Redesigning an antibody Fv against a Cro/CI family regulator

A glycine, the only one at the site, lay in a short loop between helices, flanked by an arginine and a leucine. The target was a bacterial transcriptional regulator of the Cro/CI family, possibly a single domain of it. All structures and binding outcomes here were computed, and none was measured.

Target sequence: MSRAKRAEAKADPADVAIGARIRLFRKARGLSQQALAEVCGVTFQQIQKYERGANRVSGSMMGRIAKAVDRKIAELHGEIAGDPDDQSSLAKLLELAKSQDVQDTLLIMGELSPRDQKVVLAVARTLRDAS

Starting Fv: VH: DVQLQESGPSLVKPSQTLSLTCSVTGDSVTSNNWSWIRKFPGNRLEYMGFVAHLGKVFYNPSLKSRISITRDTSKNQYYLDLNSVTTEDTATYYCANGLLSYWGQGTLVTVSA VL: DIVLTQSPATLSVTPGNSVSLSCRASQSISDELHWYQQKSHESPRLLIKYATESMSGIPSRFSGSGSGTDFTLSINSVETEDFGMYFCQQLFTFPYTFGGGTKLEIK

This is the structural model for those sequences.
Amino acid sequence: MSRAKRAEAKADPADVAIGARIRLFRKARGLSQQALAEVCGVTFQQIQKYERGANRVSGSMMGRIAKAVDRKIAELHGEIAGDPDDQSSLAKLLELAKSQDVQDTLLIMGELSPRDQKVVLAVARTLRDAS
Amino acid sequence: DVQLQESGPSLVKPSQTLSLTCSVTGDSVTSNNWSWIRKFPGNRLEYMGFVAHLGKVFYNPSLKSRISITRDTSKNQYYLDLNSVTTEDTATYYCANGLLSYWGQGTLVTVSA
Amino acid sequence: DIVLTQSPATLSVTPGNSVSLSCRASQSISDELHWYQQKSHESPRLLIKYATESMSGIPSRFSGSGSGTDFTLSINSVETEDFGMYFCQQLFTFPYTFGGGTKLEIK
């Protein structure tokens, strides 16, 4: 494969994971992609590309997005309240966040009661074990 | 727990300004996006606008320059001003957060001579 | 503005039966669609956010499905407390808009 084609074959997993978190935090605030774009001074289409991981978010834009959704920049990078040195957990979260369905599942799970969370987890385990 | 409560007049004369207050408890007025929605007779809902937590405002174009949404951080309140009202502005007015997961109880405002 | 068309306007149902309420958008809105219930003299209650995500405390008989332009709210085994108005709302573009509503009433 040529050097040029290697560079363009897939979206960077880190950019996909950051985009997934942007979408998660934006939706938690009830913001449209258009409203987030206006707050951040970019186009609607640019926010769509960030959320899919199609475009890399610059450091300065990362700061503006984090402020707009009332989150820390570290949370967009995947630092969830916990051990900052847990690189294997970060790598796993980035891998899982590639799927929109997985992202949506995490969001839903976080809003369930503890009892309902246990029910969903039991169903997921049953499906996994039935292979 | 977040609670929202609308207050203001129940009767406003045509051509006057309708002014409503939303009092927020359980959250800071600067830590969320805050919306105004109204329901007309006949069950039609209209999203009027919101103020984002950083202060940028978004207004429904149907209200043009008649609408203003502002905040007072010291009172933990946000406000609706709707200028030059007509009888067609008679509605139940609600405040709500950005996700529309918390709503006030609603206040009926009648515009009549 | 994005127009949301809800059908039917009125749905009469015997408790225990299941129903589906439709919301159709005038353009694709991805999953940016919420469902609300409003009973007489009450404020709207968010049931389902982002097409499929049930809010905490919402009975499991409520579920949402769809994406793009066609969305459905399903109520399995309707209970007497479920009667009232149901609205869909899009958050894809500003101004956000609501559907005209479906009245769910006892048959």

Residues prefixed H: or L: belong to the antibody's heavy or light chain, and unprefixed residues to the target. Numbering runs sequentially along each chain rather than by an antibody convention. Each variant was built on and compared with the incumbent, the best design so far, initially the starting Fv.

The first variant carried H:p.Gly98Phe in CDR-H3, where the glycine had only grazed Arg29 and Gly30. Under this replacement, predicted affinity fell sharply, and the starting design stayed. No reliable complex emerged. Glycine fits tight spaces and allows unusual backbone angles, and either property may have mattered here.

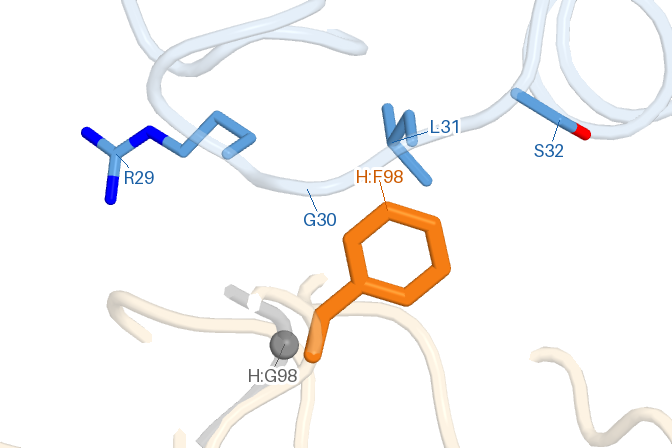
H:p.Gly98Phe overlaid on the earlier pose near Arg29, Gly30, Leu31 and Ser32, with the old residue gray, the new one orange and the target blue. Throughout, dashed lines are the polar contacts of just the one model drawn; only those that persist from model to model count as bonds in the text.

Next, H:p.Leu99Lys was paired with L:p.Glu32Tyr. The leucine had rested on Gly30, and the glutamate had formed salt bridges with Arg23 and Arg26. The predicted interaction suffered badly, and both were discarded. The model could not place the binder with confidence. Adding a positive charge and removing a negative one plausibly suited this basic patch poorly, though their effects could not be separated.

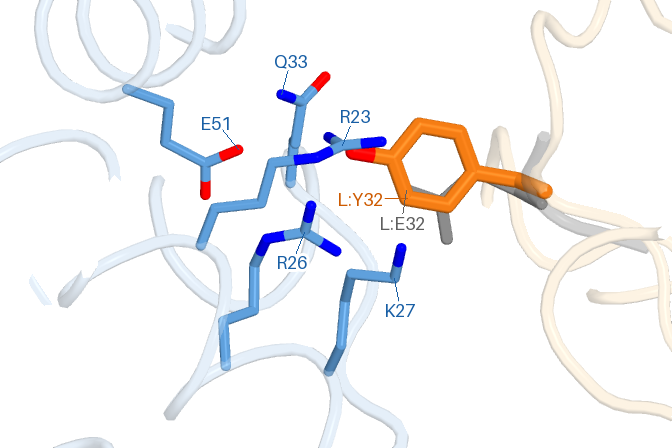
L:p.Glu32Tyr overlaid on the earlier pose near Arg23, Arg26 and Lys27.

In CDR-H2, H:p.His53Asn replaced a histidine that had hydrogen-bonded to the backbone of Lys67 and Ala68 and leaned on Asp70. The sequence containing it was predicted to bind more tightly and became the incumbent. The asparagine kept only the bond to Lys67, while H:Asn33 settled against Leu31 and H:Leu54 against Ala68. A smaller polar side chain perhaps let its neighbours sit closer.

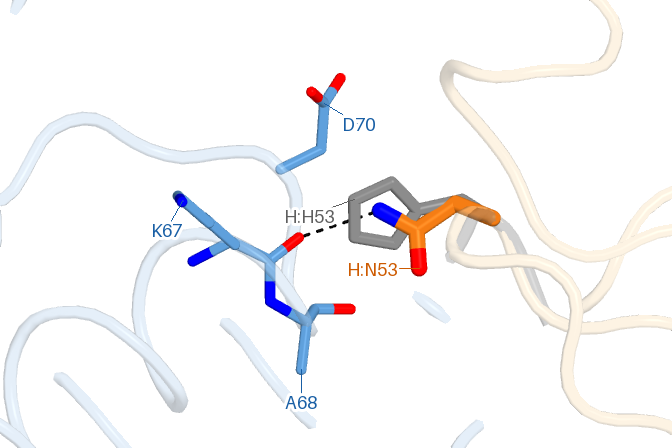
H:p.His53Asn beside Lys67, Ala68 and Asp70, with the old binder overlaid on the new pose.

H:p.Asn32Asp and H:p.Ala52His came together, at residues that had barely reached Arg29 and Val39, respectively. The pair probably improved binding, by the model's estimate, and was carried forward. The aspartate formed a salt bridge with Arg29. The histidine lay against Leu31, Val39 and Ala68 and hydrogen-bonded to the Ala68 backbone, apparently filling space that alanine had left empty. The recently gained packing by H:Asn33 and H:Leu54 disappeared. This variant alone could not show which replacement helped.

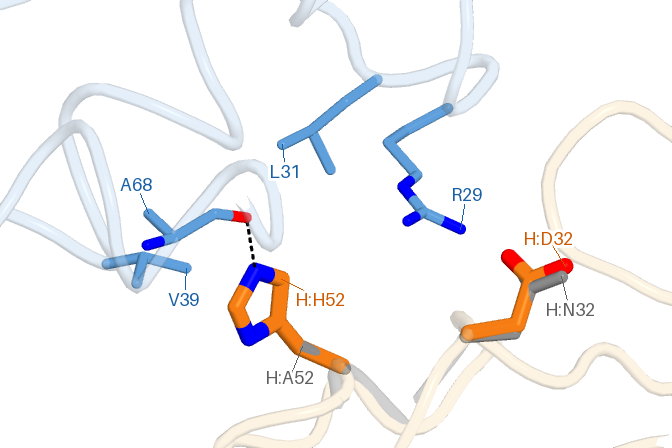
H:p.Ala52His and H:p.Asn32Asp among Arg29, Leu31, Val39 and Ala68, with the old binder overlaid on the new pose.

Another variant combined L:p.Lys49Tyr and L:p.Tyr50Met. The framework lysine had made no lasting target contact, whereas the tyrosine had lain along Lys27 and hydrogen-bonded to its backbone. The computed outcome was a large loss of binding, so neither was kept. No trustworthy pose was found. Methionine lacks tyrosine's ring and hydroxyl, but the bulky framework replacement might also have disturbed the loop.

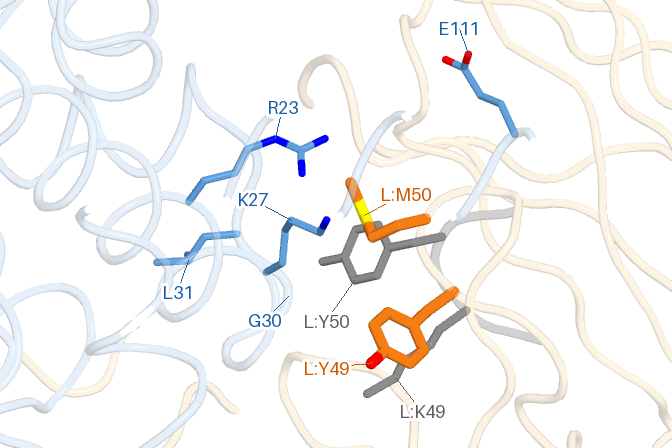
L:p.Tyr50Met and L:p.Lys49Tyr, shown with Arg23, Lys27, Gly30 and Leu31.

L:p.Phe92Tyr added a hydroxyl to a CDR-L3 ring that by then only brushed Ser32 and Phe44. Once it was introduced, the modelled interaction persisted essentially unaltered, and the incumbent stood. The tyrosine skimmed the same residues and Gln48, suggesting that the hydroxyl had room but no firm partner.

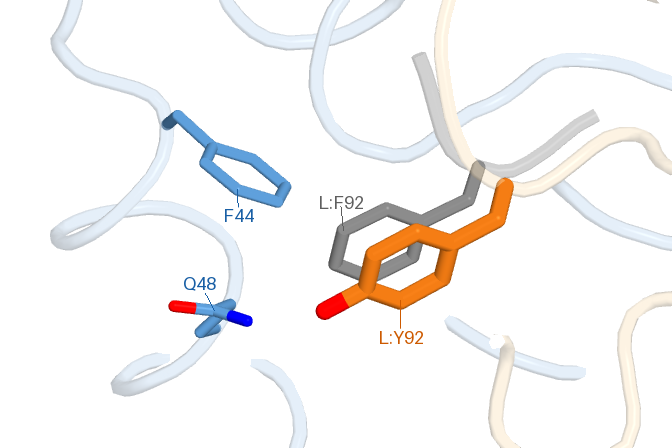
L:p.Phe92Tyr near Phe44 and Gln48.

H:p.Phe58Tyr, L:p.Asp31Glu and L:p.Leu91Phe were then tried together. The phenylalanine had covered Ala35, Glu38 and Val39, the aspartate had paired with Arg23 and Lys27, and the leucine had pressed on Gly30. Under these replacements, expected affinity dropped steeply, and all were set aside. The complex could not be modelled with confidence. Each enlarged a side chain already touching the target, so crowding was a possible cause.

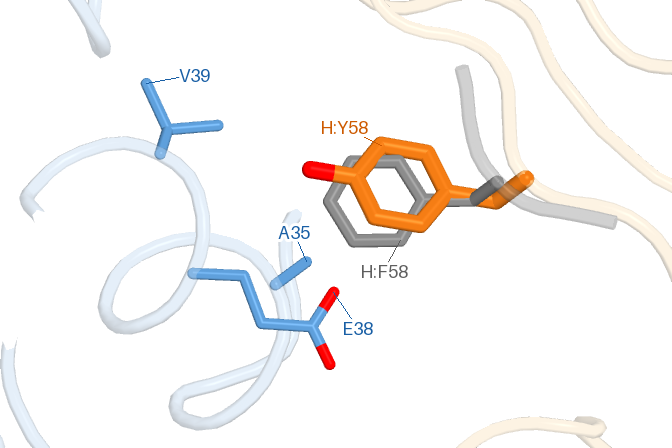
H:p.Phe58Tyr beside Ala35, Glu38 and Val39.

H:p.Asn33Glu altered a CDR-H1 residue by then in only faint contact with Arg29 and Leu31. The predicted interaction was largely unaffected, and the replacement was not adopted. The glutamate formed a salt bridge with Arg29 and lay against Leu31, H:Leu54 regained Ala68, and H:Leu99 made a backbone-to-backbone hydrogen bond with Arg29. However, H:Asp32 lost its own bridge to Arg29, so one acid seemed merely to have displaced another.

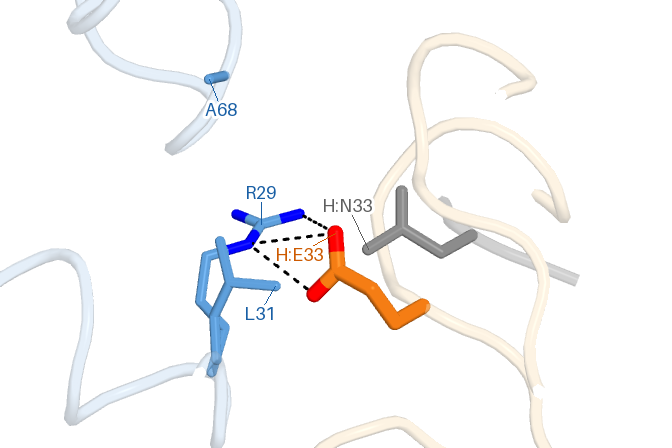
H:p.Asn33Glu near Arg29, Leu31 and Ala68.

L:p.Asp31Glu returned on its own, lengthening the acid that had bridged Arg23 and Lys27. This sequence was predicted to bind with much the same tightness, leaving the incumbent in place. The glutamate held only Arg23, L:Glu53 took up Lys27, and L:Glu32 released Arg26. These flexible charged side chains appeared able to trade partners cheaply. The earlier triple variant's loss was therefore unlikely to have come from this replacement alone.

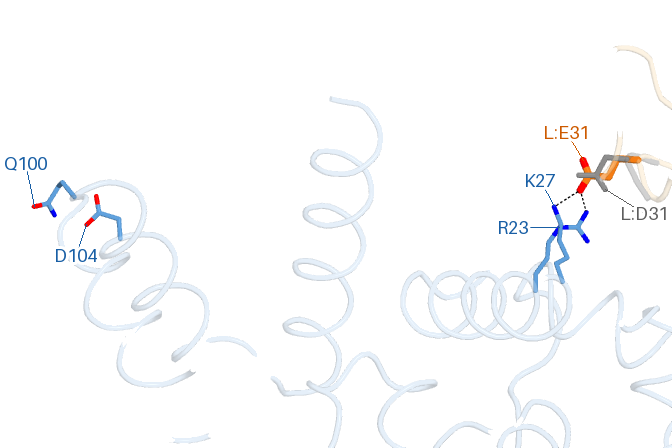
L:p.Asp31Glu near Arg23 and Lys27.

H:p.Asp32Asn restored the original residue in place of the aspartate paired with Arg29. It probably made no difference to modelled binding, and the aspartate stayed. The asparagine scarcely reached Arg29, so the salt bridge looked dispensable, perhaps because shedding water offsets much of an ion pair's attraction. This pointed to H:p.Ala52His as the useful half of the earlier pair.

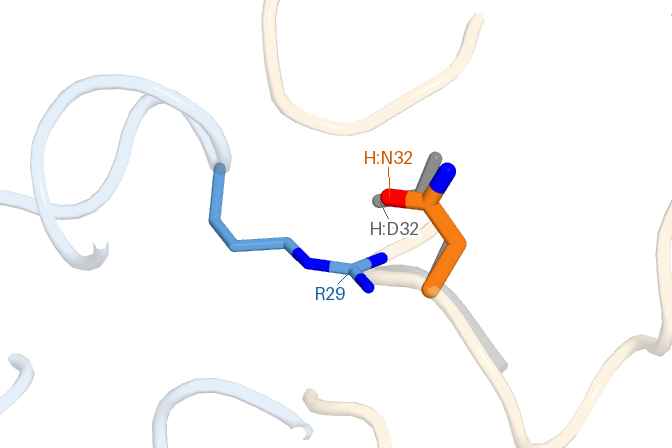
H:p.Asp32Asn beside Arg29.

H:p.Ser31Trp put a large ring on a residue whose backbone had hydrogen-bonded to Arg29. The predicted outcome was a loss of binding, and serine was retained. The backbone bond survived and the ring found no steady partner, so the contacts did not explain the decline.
* * *
→ **Directions**: Please return each line of the listing above that contains "found".

→ **Exercise response**:
Another variant combined L:p.Lys49Tyr and L:p.Tyr50Met. The framework lysine had made no lasting target contact, whereas the tyrosine had lain along Lys27 and hydrogen-bonded to its backbone. The computed outcome was a large loss of binding, so neither was kept. No trustworthy pose was found. Methionine lacks tyrosine's ring and hydroxyl, but the bulky framework replacement might also have disturbed the loop.
H:p.Ser31Trp put a large ring on a residue whose backbone had hydrogen-bonded to Arg29. The predicted outcome was a loss of binding, and serine was retained. The backbone bond survived and the ring found no steady partner, so the contacts did not explain the decline.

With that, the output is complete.